What is needed
Look in the data below for the line that has "Y8M beside target K43, Y49, A53 and E54.", then print exactly every line from there through the line that has "E4Y near target K39, K43 and Y49.", leaving pictures out.

Given information
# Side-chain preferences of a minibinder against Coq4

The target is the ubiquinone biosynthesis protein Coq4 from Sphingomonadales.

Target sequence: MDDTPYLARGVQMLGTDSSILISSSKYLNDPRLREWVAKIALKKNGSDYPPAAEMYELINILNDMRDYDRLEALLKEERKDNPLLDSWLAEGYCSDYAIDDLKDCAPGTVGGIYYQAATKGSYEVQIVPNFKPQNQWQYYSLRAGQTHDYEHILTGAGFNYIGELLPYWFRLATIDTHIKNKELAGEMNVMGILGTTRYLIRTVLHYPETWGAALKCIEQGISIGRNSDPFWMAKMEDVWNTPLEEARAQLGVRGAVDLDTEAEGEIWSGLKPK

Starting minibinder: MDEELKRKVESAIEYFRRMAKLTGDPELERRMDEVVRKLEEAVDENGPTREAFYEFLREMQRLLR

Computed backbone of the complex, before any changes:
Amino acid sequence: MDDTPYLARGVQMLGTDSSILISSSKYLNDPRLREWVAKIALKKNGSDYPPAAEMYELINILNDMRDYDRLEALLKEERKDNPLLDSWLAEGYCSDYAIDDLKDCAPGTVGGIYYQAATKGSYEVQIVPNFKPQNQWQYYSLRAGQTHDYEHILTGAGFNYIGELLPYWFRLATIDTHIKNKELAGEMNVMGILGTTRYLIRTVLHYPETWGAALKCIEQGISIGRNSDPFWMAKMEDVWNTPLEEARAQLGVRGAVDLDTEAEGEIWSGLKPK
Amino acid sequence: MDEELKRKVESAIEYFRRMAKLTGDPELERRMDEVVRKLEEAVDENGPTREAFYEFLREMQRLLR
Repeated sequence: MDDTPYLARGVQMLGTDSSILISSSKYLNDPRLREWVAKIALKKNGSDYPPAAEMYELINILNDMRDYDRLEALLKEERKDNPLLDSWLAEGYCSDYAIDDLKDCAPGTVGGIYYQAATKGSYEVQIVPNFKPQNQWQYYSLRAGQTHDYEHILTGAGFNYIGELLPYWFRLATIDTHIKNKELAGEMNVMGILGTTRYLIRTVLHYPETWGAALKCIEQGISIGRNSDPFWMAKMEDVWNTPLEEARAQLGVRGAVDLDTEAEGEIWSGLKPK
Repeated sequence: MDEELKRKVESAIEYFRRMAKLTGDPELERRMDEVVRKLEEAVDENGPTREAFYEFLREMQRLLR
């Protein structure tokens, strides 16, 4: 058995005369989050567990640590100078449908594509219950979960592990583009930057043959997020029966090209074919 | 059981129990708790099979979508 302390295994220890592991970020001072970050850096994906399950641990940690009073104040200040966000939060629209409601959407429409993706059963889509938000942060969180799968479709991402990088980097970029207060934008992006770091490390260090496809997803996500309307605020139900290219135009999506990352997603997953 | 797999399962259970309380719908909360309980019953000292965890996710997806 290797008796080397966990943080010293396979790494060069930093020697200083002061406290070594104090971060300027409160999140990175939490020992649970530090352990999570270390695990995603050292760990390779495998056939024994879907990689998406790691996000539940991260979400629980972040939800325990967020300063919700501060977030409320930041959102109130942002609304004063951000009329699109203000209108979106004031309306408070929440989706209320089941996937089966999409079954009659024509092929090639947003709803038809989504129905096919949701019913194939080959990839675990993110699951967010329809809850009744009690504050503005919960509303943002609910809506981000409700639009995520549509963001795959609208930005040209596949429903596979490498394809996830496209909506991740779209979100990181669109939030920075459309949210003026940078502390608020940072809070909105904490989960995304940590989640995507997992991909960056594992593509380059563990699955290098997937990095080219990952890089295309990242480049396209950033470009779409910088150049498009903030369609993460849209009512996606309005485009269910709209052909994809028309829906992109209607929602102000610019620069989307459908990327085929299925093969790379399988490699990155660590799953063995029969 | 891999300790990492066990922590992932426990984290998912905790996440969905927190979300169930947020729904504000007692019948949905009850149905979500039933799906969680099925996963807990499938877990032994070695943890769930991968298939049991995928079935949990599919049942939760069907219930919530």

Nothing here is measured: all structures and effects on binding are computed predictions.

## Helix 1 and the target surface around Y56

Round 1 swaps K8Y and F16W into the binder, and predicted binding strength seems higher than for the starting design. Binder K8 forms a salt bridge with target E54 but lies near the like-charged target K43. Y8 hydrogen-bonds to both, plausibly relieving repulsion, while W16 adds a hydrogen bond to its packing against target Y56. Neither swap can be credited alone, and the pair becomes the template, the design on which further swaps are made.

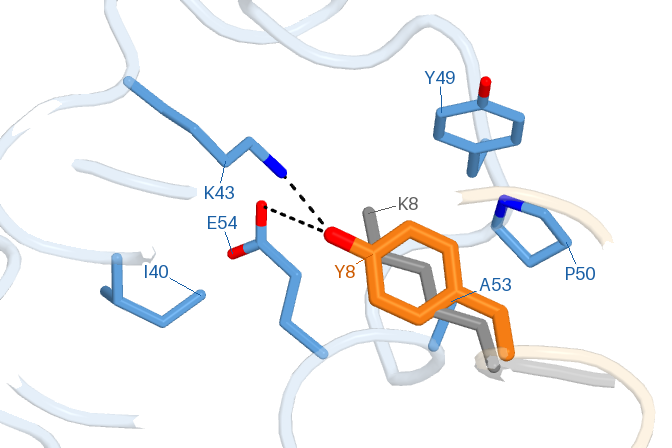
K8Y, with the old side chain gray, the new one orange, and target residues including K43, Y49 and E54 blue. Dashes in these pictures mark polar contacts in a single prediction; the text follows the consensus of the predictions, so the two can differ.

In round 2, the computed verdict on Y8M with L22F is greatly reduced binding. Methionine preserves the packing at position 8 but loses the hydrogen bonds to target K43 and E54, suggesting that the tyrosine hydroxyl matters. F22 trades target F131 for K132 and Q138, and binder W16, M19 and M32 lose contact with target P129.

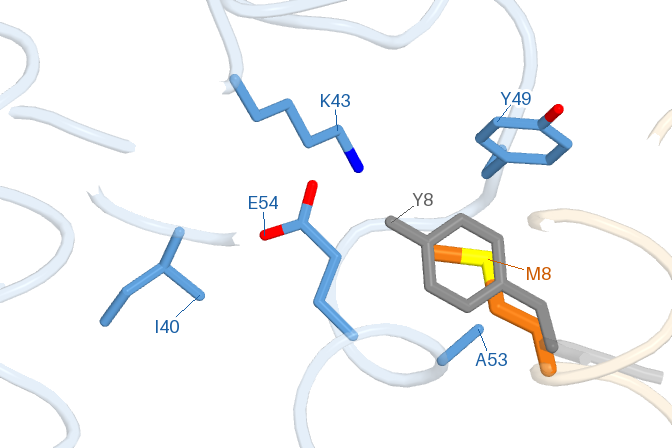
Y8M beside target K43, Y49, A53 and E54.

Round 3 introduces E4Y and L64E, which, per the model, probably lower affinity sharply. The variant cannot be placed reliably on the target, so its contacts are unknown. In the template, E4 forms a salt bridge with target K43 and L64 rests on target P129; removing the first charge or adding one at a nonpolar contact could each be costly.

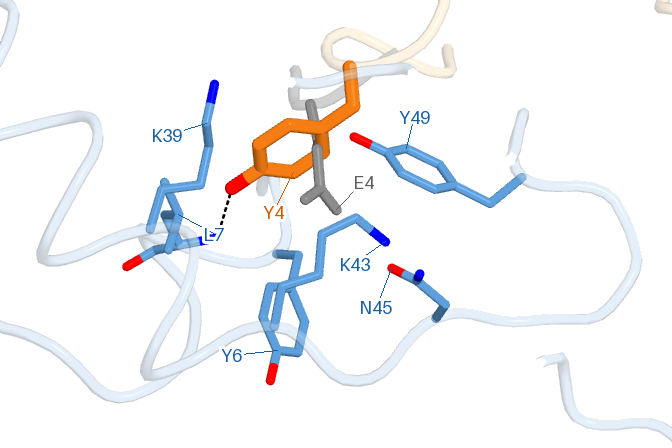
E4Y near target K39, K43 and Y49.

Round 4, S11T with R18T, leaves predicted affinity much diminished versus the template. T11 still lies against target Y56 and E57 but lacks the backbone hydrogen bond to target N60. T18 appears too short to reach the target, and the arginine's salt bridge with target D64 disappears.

Task output
Y8M beside target K43, Y49, A53 and E54.

Round 3 introduces E4Y and L64E, which, per the model, probably lower affinity sharply. The variant cannot be placed reliably on the target, so its contacts are unknown. In the template, E4 forms a salt bridge with target K43 and L64 rests on target P129; removing the first charge or adding one at a nonpolar contact could each be costly.

E4Y near target K39, K43 and Y49.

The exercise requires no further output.